- What is required -
A faithful, complete transcript of the entries below, without pictures, should be returned.

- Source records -
Content starts
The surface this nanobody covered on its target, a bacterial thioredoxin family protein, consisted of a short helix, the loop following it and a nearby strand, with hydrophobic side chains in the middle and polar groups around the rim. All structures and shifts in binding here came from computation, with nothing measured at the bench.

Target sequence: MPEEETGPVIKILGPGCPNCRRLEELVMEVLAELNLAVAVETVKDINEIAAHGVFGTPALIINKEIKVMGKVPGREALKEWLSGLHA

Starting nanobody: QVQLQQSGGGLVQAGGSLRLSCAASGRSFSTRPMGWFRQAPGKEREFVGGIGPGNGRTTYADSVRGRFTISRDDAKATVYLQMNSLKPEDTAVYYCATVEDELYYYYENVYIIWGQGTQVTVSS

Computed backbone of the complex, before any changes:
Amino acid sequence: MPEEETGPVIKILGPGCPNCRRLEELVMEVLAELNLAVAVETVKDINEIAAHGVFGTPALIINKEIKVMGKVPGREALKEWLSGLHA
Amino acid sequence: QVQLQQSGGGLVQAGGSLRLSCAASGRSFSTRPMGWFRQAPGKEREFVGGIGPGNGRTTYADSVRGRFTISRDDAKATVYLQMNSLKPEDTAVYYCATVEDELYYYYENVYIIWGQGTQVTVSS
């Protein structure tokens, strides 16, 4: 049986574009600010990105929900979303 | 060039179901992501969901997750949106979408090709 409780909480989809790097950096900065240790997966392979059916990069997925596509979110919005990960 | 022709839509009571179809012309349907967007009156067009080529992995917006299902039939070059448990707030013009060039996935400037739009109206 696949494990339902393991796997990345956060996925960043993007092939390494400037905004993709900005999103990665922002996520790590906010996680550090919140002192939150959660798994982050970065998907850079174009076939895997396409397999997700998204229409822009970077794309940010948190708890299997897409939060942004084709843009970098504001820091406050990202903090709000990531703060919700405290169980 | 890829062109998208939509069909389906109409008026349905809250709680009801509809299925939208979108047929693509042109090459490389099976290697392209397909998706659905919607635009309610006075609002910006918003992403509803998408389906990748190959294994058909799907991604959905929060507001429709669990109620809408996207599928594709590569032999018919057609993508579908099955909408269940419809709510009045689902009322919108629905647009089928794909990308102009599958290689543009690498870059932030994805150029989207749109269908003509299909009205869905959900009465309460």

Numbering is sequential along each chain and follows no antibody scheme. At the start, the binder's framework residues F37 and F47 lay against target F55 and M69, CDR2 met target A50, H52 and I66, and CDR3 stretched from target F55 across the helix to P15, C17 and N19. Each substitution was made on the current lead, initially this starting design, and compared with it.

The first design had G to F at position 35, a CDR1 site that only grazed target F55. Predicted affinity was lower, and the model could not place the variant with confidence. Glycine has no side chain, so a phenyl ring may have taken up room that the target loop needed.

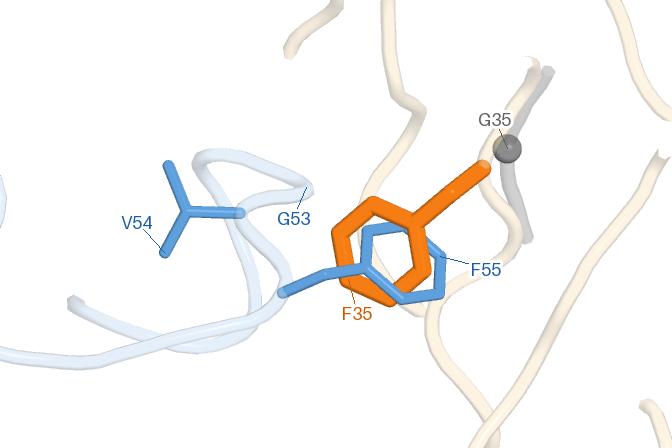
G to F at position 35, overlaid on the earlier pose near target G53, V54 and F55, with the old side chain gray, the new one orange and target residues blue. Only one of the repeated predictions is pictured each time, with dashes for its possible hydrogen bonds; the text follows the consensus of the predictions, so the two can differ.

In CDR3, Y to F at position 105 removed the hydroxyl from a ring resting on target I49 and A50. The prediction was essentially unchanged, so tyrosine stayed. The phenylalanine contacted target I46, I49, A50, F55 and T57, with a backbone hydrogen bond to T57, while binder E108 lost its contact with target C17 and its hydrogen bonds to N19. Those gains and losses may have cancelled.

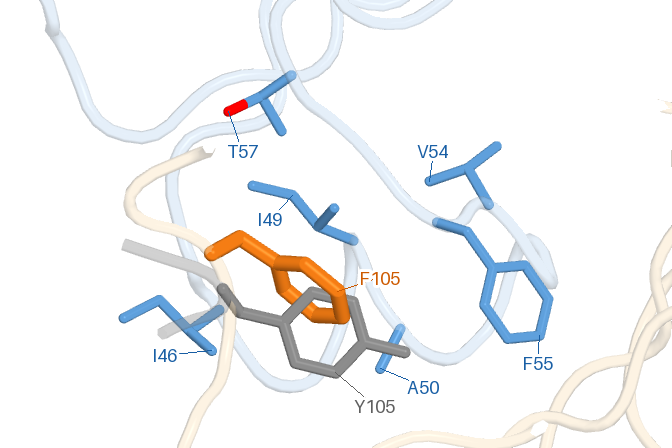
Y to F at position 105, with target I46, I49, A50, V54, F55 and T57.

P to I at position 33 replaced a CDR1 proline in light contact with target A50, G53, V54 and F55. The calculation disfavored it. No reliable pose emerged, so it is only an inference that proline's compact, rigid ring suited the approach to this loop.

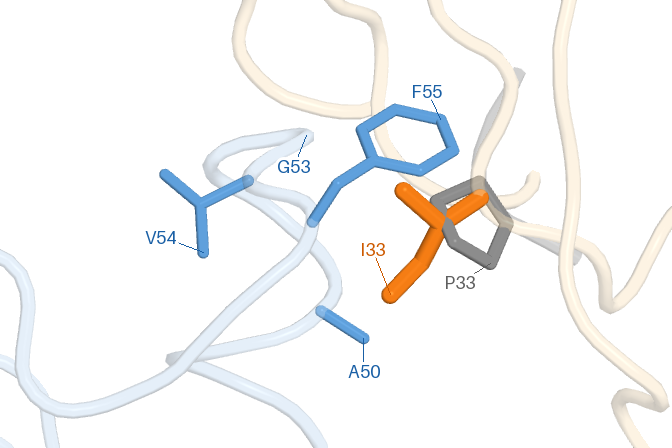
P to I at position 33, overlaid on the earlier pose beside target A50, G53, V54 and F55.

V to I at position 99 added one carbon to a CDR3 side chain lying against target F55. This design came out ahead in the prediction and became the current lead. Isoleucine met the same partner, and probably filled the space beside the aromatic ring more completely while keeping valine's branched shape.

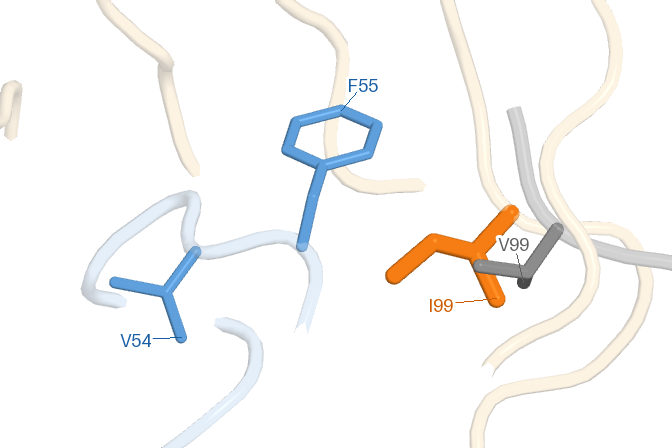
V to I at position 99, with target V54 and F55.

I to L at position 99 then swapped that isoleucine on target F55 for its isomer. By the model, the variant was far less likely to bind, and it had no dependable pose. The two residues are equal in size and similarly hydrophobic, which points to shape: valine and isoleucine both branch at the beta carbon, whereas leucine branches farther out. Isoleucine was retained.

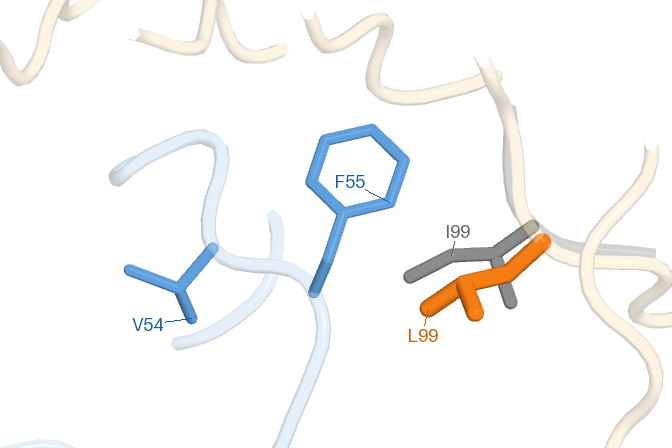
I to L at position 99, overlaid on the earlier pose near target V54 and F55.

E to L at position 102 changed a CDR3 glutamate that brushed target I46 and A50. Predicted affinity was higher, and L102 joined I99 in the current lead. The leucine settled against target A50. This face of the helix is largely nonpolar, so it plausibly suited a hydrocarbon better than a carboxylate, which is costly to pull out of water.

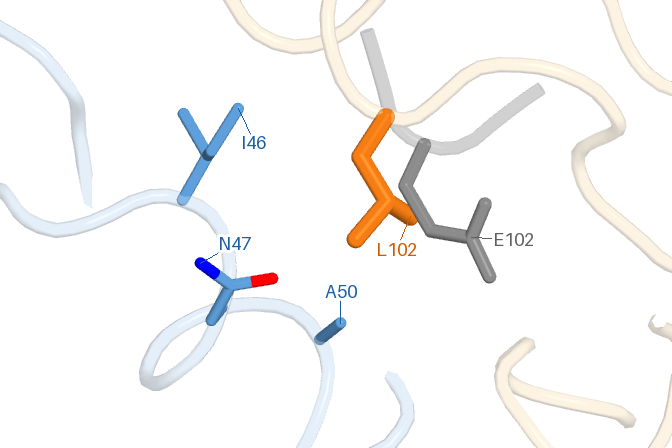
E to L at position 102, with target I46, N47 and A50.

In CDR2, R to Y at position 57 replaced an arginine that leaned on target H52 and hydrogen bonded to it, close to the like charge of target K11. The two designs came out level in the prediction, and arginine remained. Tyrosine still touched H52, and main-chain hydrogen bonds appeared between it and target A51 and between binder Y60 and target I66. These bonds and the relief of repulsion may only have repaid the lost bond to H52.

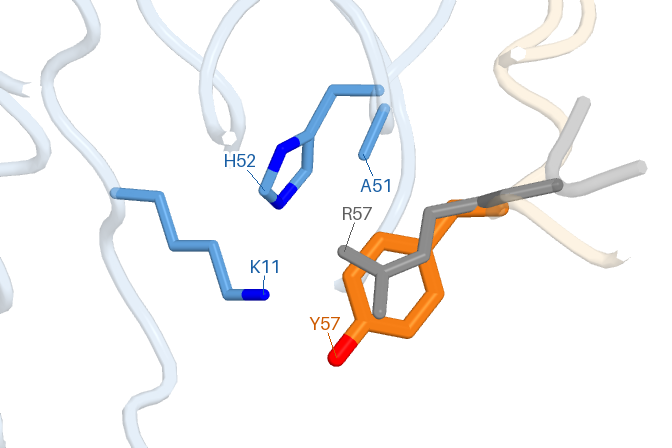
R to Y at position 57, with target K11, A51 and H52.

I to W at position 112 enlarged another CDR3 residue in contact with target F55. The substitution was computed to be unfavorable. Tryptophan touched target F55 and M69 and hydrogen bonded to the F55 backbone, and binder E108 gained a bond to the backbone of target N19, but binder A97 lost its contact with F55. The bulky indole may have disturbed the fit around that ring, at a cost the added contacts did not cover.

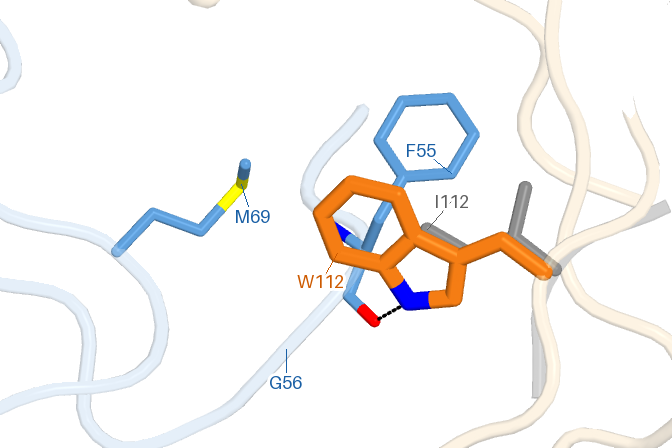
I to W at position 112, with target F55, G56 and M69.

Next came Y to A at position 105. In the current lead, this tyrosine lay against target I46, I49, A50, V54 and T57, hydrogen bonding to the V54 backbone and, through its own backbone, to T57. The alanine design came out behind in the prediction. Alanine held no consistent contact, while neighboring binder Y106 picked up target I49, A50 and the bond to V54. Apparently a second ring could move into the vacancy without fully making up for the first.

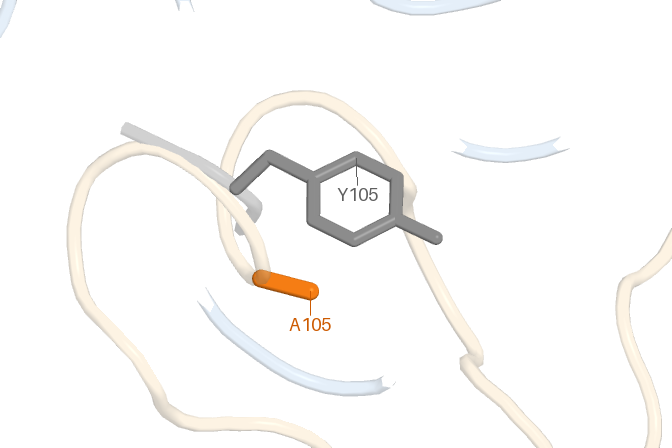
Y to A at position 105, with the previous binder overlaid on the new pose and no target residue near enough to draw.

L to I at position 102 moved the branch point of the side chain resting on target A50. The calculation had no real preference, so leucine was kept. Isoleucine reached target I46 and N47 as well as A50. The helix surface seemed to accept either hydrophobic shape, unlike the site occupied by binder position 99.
Content ends
- Solution for this problem -
The surface this nanobody covered on its target, a bacterial thioredoxin family protein, consisted of a short helix, the loop following it and a nearby strand, with hydrophobic side chains in the middle and polar groups around the rim. All structures and shifts in binding here came from computation, with nothing measured at the bench.

Target sequence: MPEEETGPVIKILGPGCPNCRRLEELVMEVLAELNLAVAVETVKDINEIAAHGVFGTPALIINKEIKVMGKVPGREALKEWLSGLHA

Starting nanobody: QVQLQQSGGGLVQAGGSLRLSCAASGRSFSTRPMGWFRQAPGKEREFVGGIGPGNGRTTYADSVRGRFTISRDDAKATVYLQMNSLKPEDTAVYYCATVEDELYYYYENVYIIWGQGTQVTVSS

Computed backbone of the complex, before any changes:
Amino acid sequence: MPEEETGPVIKILGPGCPNCRRLEELVMEVLAELNLAVAVETVKDINEIAAHGVFGTPALIINKEIKVMGKVPGREALKEWLSGLHA
Amino acid sequence: QVQLQQSGGGLVQAGGSLRLSCAASGRSFSTRPMGWFRQAPGKEREFVGGIGPGNGRTTYADSVRGRFTISRDDAKATVYLQMNSLKPEDTAVYYCATVEDELYYYYENVYIIWGQGTQVTVSS
């Protein structure tokens, strides 16, 4: 049986574009600010990105929900979303 | 060039179901992501969901997750949106979408090709 409780909480989809790097950096900065240790997966392979059916990069997925596509979110919005990960 | 022709839509009571179809012309349907967007009156067009080529992995917006299902039939070059448990707030013009060039996935400037739009109206 696949494990339902393991796997990345956060996925960043993007092939390494400037905004993709900005999103990665922002996520790590906010996680550090919140002192939150959660798994982050970065998907850079174009076939895997396409397999997700998204229409822009970077794309940010948190708890299997897409939060942004084709843009970098504001820091406050990202903090709000990531703060919700405290169980 | 890829062109998208939509069909389906109409008026349905809250709680009801509809299925939208979108047929693509042109090459490389099976290697392209397909998706659905919607635009309610006075609002910006918003992403509803998408389906990748190959294994058909799907991604959905929060507001429709669990109620809408996207599928594709590569032999018919057609993508579908099955909408269940419809709510009045689902009322919108629905647009089928794909990308102009599958290689543009690498870059932030994805150029989207749109269908003509299909009205869905959900009465309460």

Numbering is sequential along each chain and follows no antibody scheme. At the start, the binder's framework residues F37 and F47 lay against target F55 and M69, CDR2 met target A50, H52 and I66, and CDR3 stretched from target F55 across the helix to P15, C17 and N19. Each substitution was made on the current lead, initially this starting design, and compared with it.

The first design had G to F at position 35, a CDR1 site that only grazed target F55. Predicted affinity was lower, and the model could not place the variant with confidence. Glycine has no side chain, so a phenyl ring may have taken up room that the target loop needed.

G to F at position 35, overlaid on the earlier pose near target G53, V54 and F55, with the old side chain gray, the new one orange and target residues blue. Only one of the repeated predictions is pictured each time, with dashes for its possible hydrogen bonds; the text follows the consensus of the predictions, so the two can differ.

In CDR3, Y to F at position 105 removed the hydroxyl from a ring resting on target I49 and A50. The prediction was essentially unchanged, so tyrosine stayed. The phenylalanine contacted target I46, I49, A50, F55 and T57, with a backbone hydrogen bond to T57, while binder E108 lost its contact with target C17 and its hydrogen bonds to N19. Those gains and losses may have cancelled.

Y to F at position 105, with target I46, I49, A50, V54, F55 and T57.

P to I at position 33 replaced a CDR1 proline in light contact with target A50, G53, V54 and F55. The calculation disfavored it. No reliable pose emerged, so it is only an inference that proline's compact, rigid ring suited the approach to this loop.

P to I at position 33, overlaid on the earlier pose beside target A50, G53, V54 and F55.

V to I at position 99 added one carbon to a CDR3 side chain lying against target F55. This design came out ahead in the prediction and became the current lead. Isoleucine met the same partner, and probably filled the space beside the aromatic ring more completely while keeping valine's branched shape.

V to I at position 99, with target V54 and F55.

I to L at position 99 then swapped that isoleucine on target F55 for its isomer. By the model, the variant was far less likely to bind, and it had no dependable pose. The two residues are equal in size and similarly hydrophobic, which points to shape: valine and isoleucine both branch at the beta carbon, whereas leucine branches farther out. Isoleucine was retained.

I to L at position 99, overlaid on the earlier pose near target V54 and F55.

E to L at position 102 changed a CDR3 glutamate that brushed target I46 and A50. Predicted affinity was higher, and L102 joined I99 in the current lead. The leucine settled against target A50. This face of the helix is largely nonpolar, so it plausibly suited a hydrocarbon better than a carboxylate, which is costly to pull out of water.

E to L at position 102, with target I46, N47 and A50.

In CDR2, R to Y at position 57 replaced an arginine that leaned on target H52 and hydrogen bonded to it, close to the like charge of target K11. The two designs came out level in the prediction, and arginine remained. Tyrosine still touched H52, and main-chain hydrogen bonds appeared between it and target A51 and between binder Y60 and target I66. These bonds and the relief of repulsion may only have repaid the lost bond to H52.

R to Y at position 57, with target K11, A51 and H52.

I to W at position 112 enlarged another CDR3 residue in contact with target F55. The substitution was computed to be unfavorable. Tryptophan touched target F55 and M69 and hydrogen bonded to the F55 backbone, and binder E108 gained a bond to the backbone of target N19, but binder A97 lost its contact with F55. The bulky indole may have disturbed the fit around that ring, at a cost the added contacts did not cover.

I to W at position 112, with target F55, G56 and M69.

Next came Y to A at position 105. In the current lead, this tyrosine lay against target I46, I49, A50, V54 and T57, hydrogen bonding to the V54 backbone and, through its own backbone, to T57. The alanine design came out behind in the prediction. Alanine held no consistent contact, while neighboring binder Y106 picked up target I49, A50 and the bond to V54. Apparently a second ring could move into the vacancy without fully making up for the first.

Y to A at position 105, with the previous binder overlaid on the new pose and no target residue near enough to draw.

L to I at position 102 moved the branch point of the side chain resting on target A50. The calculation had no real preference, so leucine was kept. Isoleucine reached target I46 and N47 as well as A50. The helix surface seemed to accept either hydrophobic shape, unlike the site occupied by binder position 99.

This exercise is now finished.